▶ **Activity**: Answer with a bare number: the count of lines in the records below that have the word "mutant".

▶ **Provided information**:
########

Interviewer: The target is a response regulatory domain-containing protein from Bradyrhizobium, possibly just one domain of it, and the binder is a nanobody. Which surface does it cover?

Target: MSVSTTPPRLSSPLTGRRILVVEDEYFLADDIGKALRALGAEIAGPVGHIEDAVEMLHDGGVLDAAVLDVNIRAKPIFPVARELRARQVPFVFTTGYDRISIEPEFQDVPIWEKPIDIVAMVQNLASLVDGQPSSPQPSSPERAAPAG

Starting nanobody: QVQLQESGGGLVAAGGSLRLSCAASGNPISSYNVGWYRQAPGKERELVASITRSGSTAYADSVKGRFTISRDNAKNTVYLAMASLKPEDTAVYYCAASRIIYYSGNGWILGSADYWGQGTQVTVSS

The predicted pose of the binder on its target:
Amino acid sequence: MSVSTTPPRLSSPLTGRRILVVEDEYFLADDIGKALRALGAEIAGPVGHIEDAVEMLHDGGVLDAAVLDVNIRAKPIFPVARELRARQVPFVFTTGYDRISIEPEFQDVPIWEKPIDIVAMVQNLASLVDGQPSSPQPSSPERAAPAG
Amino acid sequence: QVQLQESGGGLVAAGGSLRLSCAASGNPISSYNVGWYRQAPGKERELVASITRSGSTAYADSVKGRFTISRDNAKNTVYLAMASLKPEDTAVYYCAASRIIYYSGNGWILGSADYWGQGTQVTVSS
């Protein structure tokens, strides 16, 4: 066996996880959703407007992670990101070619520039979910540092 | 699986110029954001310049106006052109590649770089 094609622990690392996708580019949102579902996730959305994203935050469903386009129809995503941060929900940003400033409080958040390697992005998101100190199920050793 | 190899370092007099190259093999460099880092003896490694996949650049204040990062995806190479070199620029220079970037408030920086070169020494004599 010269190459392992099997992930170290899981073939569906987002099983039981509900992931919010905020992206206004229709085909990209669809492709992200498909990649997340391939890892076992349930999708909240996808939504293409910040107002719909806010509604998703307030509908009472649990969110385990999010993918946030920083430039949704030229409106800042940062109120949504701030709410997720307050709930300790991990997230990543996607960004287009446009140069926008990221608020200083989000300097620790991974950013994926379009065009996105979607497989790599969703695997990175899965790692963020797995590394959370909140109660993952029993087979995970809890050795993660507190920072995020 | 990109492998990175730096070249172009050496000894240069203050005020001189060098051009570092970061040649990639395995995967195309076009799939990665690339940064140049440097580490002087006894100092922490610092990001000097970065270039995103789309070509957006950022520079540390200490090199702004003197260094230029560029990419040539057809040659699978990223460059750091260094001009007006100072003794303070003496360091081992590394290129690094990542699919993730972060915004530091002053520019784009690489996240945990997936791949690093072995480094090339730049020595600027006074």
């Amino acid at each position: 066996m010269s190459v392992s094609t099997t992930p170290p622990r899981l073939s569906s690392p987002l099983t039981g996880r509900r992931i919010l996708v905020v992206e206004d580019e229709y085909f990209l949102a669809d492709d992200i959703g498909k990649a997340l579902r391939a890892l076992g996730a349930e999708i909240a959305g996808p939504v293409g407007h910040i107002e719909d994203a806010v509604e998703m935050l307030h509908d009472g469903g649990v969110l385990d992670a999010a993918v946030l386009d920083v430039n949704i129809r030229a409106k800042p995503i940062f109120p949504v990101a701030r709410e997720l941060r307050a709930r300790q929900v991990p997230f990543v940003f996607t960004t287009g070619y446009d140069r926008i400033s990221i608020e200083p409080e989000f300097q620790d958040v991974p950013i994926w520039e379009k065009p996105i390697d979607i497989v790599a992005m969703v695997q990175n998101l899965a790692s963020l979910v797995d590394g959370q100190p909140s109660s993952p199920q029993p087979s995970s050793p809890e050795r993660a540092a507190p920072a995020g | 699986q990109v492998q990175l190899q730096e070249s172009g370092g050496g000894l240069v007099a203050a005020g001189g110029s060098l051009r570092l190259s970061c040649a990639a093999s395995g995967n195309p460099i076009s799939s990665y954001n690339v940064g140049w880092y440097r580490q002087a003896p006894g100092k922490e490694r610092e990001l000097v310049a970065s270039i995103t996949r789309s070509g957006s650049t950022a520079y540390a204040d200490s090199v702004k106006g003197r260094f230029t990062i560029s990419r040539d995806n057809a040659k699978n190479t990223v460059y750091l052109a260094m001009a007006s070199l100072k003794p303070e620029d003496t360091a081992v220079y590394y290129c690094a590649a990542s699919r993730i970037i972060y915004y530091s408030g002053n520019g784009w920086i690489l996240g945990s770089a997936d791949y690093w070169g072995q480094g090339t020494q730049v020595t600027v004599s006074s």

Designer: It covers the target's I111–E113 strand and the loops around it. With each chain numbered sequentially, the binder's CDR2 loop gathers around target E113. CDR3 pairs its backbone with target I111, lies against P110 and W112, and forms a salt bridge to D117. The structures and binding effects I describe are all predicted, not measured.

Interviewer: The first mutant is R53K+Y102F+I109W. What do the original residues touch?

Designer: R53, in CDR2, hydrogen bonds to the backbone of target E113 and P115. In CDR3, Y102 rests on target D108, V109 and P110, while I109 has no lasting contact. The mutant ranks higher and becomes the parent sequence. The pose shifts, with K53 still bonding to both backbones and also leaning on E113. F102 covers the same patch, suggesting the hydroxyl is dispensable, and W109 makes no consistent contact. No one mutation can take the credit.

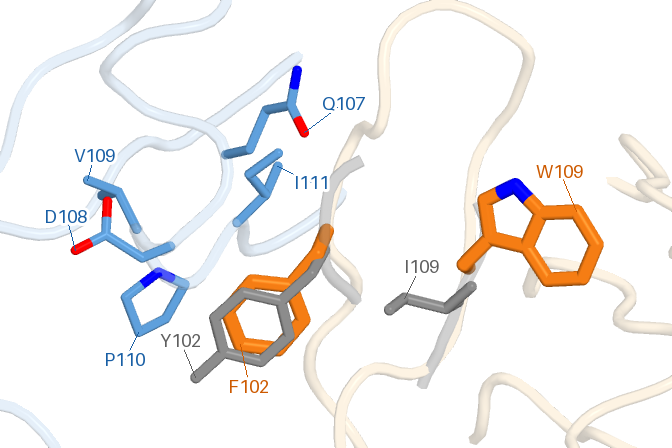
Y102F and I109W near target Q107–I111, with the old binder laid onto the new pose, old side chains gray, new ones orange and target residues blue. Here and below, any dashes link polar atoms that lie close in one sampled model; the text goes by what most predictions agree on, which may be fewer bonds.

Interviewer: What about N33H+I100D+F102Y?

########

▶ **Answer section**: 2